> PROMPT
Where a line of the records holds the string "with", copy that line.

**** RECORD EXCERPTS

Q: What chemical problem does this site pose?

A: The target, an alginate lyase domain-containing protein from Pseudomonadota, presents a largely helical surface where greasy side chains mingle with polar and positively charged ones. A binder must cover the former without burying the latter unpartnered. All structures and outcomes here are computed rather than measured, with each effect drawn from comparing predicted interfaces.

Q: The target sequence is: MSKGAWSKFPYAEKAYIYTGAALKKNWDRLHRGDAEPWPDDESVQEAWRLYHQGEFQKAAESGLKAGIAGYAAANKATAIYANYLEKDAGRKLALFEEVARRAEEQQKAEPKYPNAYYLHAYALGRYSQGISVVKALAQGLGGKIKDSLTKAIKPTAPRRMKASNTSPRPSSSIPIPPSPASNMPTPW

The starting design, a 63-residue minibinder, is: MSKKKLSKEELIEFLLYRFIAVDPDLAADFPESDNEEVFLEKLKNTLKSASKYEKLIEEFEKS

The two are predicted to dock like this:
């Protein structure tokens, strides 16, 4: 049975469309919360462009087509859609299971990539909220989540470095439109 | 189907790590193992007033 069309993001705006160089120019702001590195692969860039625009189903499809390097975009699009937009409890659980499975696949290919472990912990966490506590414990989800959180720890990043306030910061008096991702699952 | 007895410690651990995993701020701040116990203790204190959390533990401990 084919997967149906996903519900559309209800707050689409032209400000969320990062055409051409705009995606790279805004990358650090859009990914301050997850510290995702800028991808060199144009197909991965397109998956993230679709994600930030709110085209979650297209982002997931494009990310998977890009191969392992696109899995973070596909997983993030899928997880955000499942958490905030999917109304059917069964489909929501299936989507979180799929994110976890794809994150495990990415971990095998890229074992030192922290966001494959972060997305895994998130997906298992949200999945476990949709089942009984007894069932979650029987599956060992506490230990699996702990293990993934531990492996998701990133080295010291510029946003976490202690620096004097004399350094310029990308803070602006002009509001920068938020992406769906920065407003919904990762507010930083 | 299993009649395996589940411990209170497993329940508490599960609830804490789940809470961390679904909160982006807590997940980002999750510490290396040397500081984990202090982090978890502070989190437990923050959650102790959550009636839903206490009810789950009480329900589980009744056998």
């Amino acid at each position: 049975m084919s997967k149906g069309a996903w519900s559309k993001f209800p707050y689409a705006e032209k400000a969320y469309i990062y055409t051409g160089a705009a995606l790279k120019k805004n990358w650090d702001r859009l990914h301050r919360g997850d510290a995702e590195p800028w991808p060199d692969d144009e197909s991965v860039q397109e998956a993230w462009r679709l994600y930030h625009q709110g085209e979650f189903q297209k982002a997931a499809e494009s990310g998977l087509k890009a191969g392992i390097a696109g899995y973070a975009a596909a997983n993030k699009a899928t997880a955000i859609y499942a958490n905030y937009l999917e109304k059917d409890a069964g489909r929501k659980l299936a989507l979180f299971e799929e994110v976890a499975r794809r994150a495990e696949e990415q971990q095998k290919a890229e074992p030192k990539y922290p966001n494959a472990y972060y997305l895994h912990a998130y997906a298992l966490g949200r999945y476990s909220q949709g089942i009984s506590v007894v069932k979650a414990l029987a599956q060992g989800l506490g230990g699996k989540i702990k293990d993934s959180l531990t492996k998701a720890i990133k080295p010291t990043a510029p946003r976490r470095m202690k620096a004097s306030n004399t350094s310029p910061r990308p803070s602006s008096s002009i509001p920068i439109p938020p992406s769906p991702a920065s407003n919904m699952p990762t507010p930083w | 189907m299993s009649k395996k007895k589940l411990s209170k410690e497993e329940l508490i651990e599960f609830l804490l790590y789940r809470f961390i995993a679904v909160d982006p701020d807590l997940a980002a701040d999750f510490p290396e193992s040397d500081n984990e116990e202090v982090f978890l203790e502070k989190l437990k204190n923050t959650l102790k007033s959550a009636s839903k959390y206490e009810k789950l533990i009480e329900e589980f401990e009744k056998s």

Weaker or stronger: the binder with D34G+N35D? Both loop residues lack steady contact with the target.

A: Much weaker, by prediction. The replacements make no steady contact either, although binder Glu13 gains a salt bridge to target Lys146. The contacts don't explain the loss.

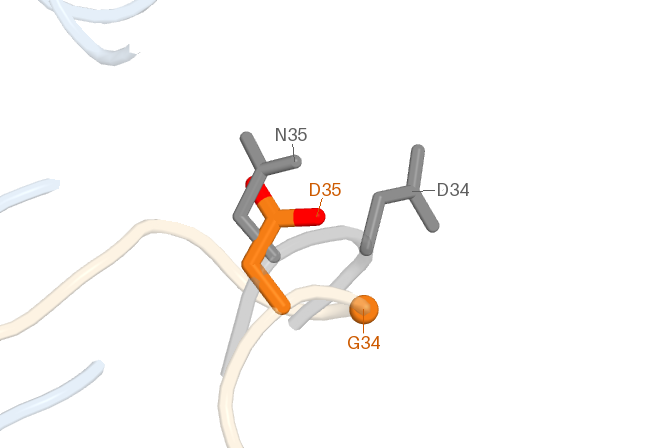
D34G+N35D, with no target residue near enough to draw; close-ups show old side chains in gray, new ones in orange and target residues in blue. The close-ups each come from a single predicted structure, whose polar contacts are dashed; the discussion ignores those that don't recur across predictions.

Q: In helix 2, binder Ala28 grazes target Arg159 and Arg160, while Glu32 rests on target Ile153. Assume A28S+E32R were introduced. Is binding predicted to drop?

********

> OUTPUT FOR THIS EXERCISE
A: The target, an alginate lyase domain-containing protein from Pseudomonadota, presents a largely helical surface where greasy side chains mingle with polar and positively charged ones. A binder must cover the former without burying the latter unpartnered. All structures and outcomes here are computed rather than measured, with each effect drawn from comparing predicted interfaces.
Weaker or stronger: the binder with D34G+N35D? Both loop residues lack steady contact with the target.
D34G+N35D, with no target residue near enough to draw; close-ups show old side chains in gray, new ones in orange and target residues in blue. The close-ups each come from a single predicted structure, whose polar contacts are dashed; the discussion ignores those that don't recur across predictions.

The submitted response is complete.